Горы бутылок, нагроможденные на письменном столе Пасюкова, мешали ему писать. Пасюков ходил по знакомым, гулял с тросточкой по широким кудрявым московским бульварам и изнемогал от сермяжности. Он бросил курить папиросы. Даже самые дорогие. Он перестал курить табак. Даже самый импортный. Он круто набивал свою трубку фимиамом и с наслаждением затягивался.
С сожалением, смешанным с нескрываемым презрением, смотрел он на молодых инженеров, проводивших бессонные ночи над чертежами великолепных изобретений, на химиков, напряженно вычислявших заветные формулы, на писателей и поэтов, упорствовавших в боях за убедительное, ясное слово, за книгу, нужную Советской стране.

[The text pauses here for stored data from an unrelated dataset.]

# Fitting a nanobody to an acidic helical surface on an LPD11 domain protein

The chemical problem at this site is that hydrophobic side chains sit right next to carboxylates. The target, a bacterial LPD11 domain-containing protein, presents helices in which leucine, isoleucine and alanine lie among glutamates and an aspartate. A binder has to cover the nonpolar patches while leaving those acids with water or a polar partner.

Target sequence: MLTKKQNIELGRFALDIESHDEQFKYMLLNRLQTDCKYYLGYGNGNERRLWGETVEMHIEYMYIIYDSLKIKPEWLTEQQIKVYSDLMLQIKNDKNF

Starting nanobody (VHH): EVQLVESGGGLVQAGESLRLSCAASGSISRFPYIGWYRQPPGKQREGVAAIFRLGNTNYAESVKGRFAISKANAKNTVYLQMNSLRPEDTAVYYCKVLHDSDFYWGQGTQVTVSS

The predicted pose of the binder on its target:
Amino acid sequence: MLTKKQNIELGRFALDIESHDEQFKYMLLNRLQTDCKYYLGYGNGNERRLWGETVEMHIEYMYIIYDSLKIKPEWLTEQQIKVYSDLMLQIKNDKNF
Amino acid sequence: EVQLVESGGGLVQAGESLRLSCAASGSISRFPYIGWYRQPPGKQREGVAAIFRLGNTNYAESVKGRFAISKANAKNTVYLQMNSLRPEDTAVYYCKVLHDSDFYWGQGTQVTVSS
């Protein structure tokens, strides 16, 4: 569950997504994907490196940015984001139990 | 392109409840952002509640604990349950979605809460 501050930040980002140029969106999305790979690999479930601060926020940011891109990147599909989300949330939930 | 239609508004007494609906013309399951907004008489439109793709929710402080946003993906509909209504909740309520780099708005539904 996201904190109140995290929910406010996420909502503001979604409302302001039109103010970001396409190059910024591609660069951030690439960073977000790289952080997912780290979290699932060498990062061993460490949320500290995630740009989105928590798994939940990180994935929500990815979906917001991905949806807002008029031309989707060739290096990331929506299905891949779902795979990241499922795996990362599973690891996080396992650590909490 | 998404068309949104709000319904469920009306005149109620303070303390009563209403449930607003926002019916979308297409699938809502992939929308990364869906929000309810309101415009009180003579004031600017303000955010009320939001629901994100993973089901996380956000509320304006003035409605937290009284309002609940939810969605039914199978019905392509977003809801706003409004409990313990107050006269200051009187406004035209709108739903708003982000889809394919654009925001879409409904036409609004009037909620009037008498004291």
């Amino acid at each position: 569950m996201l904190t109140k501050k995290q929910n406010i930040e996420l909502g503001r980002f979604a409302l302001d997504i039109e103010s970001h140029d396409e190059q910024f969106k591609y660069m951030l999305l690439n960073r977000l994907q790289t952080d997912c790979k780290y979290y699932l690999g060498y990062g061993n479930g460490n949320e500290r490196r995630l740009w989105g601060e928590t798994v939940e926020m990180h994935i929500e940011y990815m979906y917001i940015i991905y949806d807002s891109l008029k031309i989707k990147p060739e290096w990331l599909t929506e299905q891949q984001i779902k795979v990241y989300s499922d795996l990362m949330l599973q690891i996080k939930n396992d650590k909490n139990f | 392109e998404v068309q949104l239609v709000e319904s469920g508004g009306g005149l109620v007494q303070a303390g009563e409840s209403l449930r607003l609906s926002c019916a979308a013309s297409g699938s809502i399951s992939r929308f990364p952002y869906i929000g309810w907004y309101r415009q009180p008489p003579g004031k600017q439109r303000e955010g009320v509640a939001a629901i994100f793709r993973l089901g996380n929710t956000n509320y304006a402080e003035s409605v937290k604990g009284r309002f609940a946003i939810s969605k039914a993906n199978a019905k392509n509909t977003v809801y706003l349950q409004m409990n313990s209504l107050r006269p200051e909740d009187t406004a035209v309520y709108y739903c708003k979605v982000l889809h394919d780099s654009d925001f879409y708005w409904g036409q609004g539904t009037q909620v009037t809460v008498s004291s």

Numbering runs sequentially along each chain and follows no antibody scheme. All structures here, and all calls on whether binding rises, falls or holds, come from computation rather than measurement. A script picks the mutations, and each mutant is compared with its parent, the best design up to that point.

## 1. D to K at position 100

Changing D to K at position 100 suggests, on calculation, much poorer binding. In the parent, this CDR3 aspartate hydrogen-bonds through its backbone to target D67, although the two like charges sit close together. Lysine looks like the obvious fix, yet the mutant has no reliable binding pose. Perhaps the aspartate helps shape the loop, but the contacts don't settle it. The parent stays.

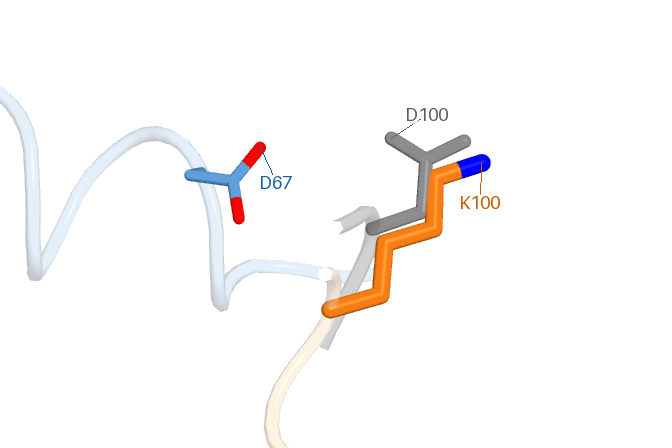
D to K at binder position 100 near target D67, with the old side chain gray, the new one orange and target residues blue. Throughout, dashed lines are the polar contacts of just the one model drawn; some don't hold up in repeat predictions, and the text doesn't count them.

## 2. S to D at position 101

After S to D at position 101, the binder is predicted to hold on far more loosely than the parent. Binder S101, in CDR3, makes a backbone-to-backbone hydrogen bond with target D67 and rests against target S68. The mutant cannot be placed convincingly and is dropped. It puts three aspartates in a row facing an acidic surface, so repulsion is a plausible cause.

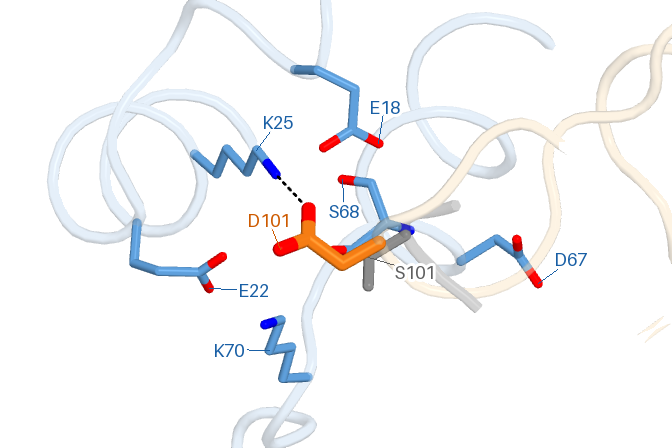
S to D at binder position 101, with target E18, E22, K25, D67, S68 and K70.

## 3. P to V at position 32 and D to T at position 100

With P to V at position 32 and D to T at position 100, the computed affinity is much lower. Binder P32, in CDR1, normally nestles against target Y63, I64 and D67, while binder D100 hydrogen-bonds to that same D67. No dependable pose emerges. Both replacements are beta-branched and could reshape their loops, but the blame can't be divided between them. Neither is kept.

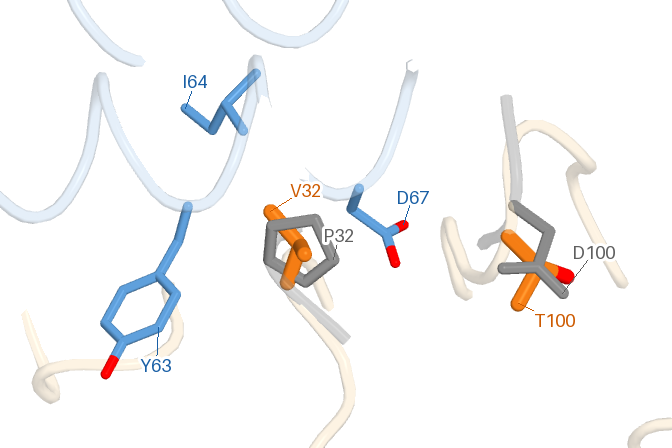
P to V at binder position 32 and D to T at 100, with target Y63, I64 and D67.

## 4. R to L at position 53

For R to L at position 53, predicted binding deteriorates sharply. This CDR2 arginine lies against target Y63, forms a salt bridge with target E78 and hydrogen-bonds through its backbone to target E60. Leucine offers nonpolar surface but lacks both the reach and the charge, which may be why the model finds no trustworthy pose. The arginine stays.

– Разве это жизнь! – иронически восклицал он. – Ну, выдумают еще одну машину, еще один препарат, еще один, извините за выражение, тук, напишут еще один роман. А потом что? А потом снова садятся за работу. Нет-с. Извините. Слуга покорный. Я – поэт. Настоящий поэт. Вот напишу поэму и потом год, два, три года желаю и буду жить вовсю. И хамить буду. Настоящий поэт должен хамить. Например, Есенин. Например, я.
– Вы бы как-нибудь перековались, Пасючок, – ласково увещевали его не самые восторженные его почитатели. – Все-таки, знаете, как-то неудобно. Все-таки, знаете ли, у нас советская власть. А вы, извините, кулацкий апологет. Может быть, все-таки перековались бы полегоньку?

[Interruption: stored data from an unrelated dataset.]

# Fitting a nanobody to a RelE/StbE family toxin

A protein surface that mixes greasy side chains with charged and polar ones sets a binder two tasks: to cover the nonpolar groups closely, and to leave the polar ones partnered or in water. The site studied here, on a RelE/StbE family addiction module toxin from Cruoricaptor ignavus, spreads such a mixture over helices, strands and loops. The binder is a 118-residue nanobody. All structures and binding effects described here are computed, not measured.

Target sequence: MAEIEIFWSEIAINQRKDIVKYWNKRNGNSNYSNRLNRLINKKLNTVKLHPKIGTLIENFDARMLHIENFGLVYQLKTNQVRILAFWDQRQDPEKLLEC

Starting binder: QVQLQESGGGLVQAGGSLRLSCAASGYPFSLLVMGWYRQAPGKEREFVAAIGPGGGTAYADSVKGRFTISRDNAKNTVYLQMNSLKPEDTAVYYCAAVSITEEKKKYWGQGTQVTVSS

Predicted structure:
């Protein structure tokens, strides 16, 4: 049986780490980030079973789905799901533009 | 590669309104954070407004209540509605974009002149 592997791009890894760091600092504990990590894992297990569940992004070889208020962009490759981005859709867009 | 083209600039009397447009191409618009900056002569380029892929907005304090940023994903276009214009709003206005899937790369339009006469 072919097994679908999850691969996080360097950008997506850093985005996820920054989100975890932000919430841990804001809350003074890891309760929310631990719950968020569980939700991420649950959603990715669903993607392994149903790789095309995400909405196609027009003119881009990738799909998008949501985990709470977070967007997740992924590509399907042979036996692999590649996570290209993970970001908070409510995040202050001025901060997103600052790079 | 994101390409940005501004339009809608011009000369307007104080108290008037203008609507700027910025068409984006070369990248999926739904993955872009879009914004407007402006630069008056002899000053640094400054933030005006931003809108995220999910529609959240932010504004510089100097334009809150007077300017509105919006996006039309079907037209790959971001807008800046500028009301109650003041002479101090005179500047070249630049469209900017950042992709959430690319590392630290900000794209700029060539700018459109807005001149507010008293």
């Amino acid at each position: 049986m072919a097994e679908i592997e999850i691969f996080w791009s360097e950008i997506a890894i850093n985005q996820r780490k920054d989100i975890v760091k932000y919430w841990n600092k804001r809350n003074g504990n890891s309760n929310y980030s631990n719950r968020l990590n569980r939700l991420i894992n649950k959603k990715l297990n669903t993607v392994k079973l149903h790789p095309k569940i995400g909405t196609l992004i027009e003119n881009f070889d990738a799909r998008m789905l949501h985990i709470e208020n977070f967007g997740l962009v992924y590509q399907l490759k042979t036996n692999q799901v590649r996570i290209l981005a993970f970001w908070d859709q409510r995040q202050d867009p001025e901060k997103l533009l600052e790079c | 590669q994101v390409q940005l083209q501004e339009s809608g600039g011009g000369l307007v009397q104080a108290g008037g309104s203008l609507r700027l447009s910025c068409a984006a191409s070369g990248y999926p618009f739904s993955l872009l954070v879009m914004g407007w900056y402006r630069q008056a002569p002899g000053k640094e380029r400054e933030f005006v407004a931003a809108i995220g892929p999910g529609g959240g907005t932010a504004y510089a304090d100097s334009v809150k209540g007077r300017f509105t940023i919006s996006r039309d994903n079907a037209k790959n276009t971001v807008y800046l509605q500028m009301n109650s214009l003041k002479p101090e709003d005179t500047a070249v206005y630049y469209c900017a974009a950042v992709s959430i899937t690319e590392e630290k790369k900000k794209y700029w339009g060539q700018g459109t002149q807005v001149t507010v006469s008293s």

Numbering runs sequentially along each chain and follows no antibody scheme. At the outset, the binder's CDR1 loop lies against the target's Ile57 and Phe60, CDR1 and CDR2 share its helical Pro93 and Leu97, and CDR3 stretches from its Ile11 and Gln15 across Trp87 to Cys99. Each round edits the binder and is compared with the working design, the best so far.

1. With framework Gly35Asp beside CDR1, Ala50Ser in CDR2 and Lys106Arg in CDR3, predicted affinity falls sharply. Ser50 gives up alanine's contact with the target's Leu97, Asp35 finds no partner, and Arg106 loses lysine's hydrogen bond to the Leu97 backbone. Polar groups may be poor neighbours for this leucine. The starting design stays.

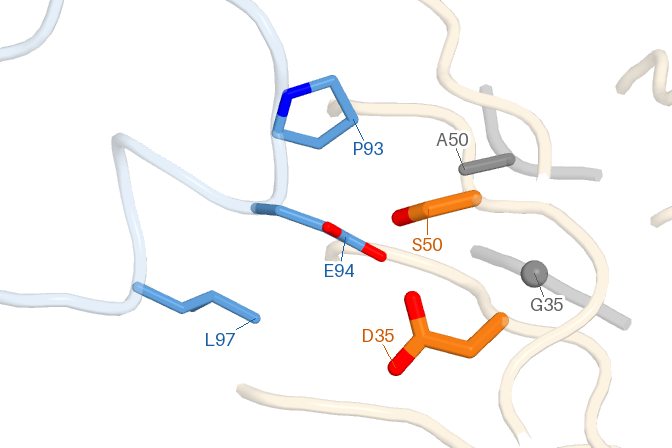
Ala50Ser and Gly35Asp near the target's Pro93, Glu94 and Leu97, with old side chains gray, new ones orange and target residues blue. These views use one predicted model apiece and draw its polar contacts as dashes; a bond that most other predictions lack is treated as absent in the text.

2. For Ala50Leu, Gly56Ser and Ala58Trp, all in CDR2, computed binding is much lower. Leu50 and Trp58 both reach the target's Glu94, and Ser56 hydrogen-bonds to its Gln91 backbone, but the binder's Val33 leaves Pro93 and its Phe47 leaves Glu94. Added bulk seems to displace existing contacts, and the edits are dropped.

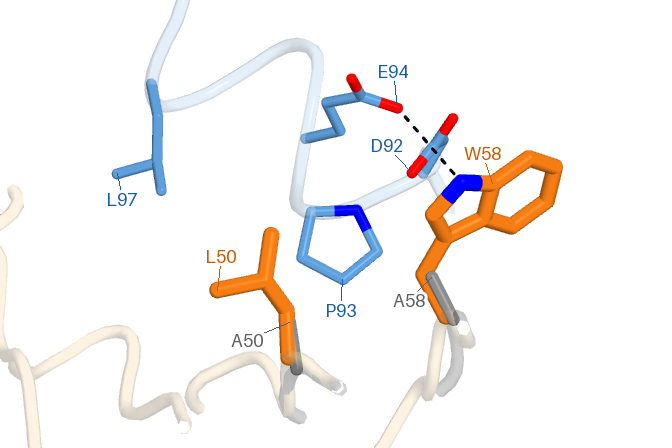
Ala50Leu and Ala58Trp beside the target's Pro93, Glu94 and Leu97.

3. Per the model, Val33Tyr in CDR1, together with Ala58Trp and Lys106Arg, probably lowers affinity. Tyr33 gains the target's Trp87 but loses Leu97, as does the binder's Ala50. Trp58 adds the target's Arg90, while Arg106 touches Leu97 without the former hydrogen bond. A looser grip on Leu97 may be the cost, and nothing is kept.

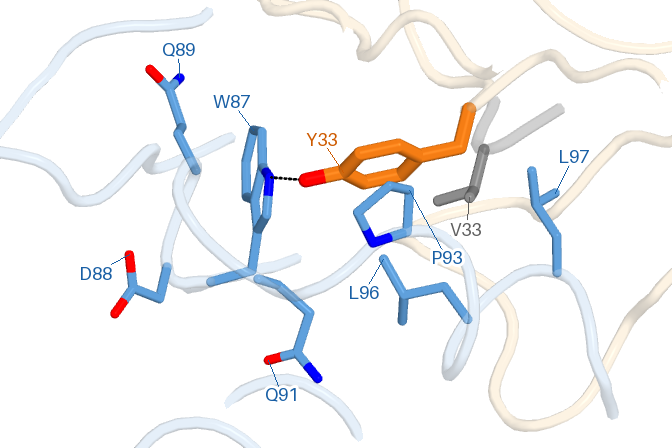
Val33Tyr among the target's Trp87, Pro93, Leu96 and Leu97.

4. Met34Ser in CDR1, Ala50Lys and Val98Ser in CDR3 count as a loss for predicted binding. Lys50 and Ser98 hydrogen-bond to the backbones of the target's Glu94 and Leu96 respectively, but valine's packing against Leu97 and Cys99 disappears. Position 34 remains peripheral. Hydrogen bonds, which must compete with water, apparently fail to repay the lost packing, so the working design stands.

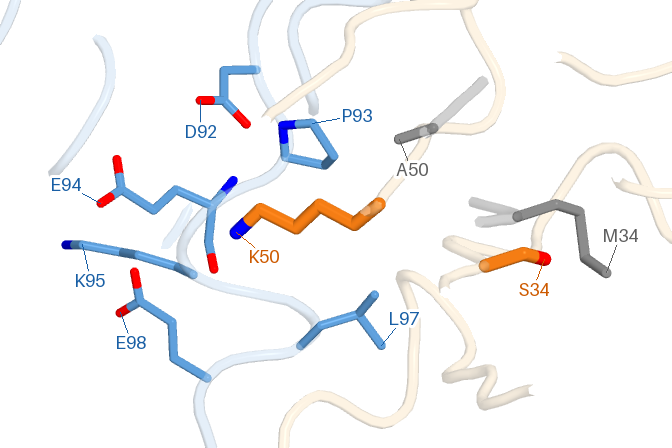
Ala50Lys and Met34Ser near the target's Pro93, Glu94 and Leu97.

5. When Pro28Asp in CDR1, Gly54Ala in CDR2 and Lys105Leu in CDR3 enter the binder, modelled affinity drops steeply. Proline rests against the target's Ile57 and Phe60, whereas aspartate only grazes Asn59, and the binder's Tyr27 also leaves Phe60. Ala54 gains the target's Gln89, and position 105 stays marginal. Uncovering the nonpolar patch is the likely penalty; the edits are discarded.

– Мне и так хорошо, – рассудительно отвечал Пасюков, – меня и так печатают и так хвалят. Ваше дело – перевоспитывать, мое – хулиганить.

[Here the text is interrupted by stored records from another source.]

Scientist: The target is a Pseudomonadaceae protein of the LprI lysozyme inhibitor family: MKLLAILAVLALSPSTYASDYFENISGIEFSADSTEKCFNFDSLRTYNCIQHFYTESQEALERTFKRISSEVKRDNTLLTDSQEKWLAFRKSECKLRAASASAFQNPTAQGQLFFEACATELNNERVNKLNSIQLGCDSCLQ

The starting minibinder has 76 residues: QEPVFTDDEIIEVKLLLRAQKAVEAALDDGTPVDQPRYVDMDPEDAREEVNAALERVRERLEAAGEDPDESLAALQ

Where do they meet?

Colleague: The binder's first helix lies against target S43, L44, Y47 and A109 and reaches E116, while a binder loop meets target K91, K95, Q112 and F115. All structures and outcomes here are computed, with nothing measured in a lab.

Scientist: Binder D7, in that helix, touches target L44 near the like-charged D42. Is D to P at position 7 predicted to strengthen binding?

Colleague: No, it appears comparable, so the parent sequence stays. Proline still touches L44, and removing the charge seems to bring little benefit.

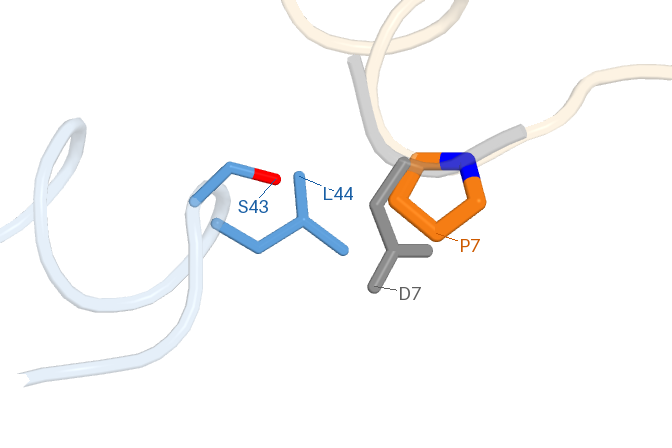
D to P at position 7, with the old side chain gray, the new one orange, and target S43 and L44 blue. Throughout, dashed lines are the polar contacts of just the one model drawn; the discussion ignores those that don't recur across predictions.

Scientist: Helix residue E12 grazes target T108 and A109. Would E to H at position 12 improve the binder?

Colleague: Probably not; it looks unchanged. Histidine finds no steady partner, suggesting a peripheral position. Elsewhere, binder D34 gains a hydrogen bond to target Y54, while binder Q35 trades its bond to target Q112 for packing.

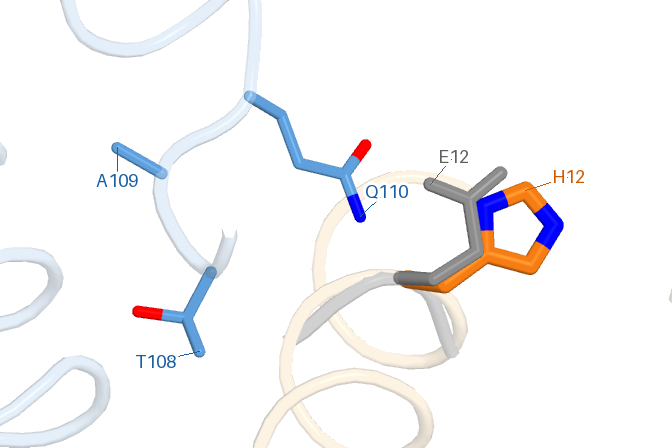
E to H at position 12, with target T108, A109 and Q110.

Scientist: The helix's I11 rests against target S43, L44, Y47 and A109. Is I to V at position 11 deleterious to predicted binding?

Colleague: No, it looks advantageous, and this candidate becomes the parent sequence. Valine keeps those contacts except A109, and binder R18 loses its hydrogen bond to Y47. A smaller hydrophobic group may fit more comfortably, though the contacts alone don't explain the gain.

– Бросьте хамить, – усовещали Пасюкова рассудительные люди. – Как-то неудобно. Разговоры про вас ходят нехорошие.
– И пусть ходят. Во-первых, мне от них только известность прибавляется. А во-вторых, все это жидовские разговорчики…
Тут уже на что Пасюков волю чувствовал и тот испугался. Дернула его нелегкая выговорить слово «жид»… Он опасливо посмотрел на лица своих слушателей. И действительно, все они явно смутились, минуту застенчиво промолчали. Но потом оправились от смущения и восторженно заахали: «Ну, совсем как Геббельс! Антисемит, хамит. Ах, какой непосредственный! До чего интересно такого перевоспитывать. Не страшно, если один поэт и будет у нас ходить в антисемитах».
Тогда Пасюков развернулся вовсю…
И вдруг появилась в газетах статья. И в этой статье Пасюкова назвали его настоящим именем: классовым врагом и грязным осколком буржуазной литературной богемы.
Почитатели Пасюкова спрятались по своим щелям. Остальные начали говорить о нем полным голосом как о враге, как о пакости, от которой нужно очистить советскую литературу.
А Пасюков продолжает ходить по улицам и кабакам, спокойный и веселый.